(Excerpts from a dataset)
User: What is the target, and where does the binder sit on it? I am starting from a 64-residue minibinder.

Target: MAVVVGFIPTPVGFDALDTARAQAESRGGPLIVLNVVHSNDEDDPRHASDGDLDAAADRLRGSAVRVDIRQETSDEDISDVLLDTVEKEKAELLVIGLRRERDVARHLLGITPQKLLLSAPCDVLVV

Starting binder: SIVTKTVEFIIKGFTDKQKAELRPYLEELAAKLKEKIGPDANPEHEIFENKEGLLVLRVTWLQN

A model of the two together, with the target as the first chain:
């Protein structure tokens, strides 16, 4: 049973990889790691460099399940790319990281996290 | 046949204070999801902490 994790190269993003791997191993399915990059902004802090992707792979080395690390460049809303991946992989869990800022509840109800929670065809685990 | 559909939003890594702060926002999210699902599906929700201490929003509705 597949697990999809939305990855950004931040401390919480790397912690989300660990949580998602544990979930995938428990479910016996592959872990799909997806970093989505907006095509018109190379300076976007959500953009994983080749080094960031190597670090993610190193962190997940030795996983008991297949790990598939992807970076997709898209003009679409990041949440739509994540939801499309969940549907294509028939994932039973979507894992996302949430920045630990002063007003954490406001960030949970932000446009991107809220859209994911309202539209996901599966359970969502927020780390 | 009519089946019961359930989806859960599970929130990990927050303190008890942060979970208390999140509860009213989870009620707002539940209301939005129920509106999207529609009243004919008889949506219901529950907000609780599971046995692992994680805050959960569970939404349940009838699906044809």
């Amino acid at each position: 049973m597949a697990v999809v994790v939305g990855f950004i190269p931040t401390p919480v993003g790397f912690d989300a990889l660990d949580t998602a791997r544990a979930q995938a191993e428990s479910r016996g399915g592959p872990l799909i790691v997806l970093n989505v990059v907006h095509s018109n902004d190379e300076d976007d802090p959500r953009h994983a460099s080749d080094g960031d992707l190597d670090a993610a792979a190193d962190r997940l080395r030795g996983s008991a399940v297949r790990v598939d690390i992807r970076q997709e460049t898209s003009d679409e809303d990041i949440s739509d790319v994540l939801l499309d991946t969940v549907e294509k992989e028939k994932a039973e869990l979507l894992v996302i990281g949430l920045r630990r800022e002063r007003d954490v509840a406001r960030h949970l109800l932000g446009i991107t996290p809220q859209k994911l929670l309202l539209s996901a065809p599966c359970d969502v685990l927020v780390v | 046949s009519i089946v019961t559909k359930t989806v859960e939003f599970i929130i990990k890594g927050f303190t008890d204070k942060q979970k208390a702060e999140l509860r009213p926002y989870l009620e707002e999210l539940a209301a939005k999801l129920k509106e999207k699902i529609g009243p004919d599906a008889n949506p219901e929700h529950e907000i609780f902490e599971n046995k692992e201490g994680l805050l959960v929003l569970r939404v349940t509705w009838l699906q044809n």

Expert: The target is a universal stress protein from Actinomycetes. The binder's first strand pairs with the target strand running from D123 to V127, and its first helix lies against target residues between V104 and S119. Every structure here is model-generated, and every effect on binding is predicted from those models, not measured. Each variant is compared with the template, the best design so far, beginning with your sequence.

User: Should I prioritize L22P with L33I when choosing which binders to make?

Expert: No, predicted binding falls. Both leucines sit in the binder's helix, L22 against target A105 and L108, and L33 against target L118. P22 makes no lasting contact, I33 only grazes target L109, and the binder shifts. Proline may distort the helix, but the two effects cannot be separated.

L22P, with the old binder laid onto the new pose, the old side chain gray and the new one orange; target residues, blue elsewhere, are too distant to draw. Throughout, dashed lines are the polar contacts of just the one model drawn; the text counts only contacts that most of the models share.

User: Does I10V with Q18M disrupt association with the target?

* * *

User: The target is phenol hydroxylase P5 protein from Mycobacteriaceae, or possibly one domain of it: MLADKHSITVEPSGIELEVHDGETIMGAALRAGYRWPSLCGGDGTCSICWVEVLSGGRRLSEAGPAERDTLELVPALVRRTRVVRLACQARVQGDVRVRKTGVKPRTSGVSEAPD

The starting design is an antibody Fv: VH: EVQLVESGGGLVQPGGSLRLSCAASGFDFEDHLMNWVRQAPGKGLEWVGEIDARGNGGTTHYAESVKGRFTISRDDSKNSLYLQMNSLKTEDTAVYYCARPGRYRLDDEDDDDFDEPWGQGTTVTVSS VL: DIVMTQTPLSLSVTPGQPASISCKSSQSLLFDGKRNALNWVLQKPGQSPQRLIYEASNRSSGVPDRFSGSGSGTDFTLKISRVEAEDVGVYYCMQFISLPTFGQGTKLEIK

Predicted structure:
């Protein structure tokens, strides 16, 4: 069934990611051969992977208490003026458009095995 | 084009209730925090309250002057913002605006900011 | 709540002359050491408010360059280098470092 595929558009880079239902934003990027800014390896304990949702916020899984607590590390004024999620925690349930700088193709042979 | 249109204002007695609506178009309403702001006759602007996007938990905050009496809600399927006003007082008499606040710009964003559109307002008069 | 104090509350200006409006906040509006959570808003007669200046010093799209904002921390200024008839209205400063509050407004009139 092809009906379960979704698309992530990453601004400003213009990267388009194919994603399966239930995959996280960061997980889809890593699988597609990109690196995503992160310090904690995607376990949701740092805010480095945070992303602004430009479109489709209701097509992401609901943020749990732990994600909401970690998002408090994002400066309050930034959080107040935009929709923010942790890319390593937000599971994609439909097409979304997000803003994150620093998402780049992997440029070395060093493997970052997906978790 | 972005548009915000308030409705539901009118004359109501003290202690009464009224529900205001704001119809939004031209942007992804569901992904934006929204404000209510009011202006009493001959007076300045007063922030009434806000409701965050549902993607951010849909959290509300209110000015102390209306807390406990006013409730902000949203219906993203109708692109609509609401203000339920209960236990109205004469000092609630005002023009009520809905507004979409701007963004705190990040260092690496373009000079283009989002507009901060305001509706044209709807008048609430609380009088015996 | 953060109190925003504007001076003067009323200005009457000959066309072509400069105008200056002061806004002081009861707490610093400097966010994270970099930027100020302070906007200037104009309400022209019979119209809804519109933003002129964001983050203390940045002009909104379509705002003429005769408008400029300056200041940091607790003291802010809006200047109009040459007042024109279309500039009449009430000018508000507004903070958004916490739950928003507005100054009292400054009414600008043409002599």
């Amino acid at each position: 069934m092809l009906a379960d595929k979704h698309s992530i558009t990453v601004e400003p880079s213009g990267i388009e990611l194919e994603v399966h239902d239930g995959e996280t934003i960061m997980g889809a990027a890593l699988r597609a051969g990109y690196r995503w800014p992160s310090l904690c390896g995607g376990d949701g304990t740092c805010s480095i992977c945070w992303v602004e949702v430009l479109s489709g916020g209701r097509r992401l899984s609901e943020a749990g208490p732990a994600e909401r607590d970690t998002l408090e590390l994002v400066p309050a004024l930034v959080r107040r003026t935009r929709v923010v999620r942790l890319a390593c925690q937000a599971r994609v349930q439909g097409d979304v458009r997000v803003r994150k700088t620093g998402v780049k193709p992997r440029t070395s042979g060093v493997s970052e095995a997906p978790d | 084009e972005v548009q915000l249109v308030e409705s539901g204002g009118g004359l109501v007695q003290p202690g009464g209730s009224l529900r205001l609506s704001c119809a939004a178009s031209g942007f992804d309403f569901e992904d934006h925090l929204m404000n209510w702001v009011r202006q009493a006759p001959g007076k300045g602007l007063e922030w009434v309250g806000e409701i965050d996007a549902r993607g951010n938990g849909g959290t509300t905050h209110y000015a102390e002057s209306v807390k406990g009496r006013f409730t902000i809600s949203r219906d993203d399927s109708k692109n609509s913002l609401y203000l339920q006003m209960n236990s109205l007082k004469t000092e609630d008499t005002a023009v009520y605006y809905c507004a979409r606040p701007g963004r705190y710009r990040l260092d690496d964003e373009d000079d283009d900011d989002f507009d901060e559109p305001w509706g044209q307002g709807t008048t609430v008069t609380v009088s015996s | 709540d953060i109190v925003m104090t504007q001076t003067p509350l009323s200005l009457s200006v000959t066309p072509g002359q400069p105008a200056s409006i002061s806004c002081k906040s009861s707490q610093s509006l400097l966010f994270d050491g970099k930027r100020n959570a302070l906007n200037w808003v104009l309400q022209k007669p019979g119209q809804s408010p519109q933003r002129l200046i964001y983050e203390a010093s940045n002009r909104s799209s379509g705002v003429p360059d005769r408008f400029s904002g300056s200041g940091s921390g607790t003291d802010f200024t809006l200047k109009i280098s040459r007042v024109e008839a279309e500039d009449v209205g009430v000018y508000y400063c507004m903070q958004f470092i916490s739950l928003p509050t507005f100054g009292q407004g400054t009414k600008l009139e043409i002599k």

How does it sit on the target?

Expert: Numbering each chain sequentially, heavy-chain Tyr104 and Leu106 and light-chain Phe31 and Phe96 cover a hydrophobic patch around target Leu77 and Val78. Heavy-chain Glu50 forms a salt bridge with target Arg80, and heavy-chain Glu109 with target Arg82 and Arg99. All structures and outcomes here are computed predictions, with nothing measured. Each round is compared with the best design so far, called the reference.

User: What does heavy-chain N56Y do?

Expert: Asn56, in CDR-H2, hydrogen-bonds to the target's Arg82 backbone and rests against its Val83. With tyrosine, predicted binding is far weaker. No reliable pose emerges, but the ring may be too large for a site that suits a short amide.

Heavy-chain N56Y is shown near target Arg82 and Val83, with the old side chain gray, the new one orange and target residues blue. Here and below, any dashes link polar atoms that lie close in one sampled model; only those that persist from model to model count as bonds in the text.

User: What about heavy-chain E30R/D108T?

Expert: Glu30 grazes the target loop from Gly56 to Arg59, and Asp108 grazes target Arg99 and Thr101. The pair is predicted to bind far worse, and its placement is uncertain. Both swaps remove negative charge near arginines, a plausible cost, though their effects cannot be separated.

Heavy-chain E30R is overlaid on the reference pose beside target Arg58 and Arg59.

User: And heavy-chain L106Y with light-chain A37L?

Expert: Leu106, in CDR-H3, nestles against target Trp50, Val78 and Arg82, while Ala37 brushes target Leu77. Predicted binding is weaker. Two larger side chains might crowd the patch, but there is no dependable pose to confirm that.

--

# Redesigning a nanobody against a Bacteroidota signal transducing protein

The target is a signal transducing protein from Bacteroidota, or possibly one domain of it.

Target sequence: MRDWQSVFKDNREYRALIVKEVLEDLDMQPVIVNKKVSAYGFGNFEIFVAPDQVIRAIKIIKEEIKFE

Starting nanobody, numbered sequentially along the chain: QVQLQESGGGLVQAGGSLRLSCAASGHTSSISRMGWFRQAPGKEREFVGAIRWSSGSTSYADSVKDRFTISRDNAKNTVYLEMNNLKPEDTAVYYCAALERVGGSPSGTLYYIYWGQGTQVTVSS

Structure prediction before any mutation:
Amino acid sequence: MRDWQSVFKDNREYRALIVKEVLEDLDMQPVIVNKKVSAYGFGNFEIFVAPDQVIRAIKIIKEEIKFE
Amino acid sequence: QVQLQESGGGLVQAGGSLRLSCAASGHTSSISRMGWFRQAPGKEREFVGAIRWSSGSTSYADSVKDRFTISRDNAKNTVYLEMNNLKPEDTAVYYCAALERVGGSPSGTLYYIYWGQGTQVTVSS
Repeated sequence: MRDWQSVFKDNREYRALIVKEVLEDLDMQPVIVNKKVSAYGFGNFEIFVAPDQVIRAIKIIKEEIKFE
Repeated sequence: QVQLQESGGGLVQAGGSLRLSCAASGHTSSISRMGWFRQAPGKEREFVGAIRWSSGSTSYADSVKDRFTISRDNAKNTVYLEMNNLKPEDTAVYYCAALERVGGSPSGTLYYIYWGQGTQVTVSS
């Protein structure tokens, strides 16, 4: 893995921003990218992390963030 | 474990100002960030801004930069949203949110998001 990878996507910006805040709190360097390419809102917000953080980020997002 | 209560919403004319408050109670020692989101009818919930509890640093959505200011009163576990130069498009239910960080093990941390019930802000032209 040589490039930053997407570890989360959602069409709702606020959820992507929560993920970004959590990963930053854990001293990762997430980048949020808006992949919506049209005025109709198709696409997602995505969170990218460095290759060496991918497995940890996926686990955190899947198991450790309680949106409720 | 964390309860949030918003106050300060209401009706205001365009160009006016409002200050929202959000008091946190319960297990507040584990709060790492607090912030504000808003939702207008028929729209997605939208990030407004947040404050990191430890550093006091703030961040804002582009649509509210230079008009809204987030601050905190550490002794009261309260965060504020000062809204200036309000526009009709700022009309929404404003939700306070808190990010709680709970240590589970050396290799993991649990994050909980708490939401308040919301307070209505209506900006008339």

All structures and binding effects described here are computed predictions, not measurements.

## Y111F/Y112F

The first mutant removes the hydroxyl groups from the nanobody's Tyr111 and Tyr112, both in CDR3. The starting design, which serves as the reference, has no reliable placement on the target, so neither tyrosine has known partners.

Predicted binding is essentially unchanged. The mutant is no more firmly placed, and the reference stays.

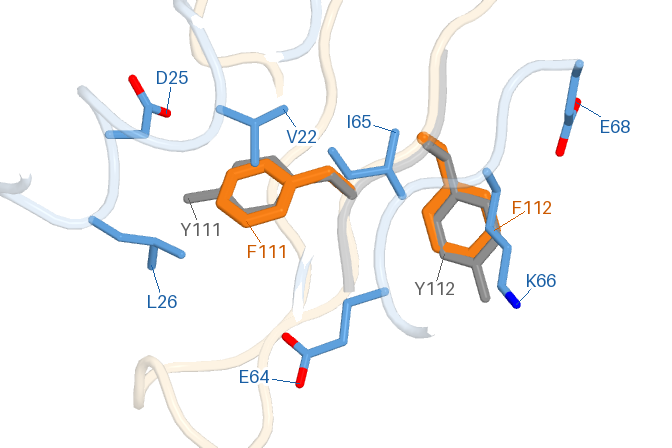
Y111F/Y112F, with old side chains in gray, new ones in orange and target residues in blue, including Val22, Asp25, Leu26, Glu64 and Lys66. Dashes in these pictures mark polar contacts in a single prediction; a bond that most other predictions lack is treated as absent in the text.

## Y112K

EXERCISE BRIEF
Using the records above, copy word for word the line with "User: What is", the line with "A model of the", and every line between them.

YOUR SOLUTION
User: What is the target, and where does the binder sit on it? I am starting from a 64-residue minibinder.

Target: MAVVVGFIPTPVGFDALDTARAQAESRGGPLIVLNVVHSNDEDDPRHASDGDLDAAADRLRGSAVRVDIRQETSDEDISDVLLDTVEKEKAELLVIGLRRERDVARHLLGITPQKLLLSAPCDVLVV

Starting binder: SIVTKTVEFIIKGFTDKQKAELRPYLEELAAKLKEKIGPDANPEHEIFENKEGLLVLRVTWLQN

A model of the two together, with the target as the first chain:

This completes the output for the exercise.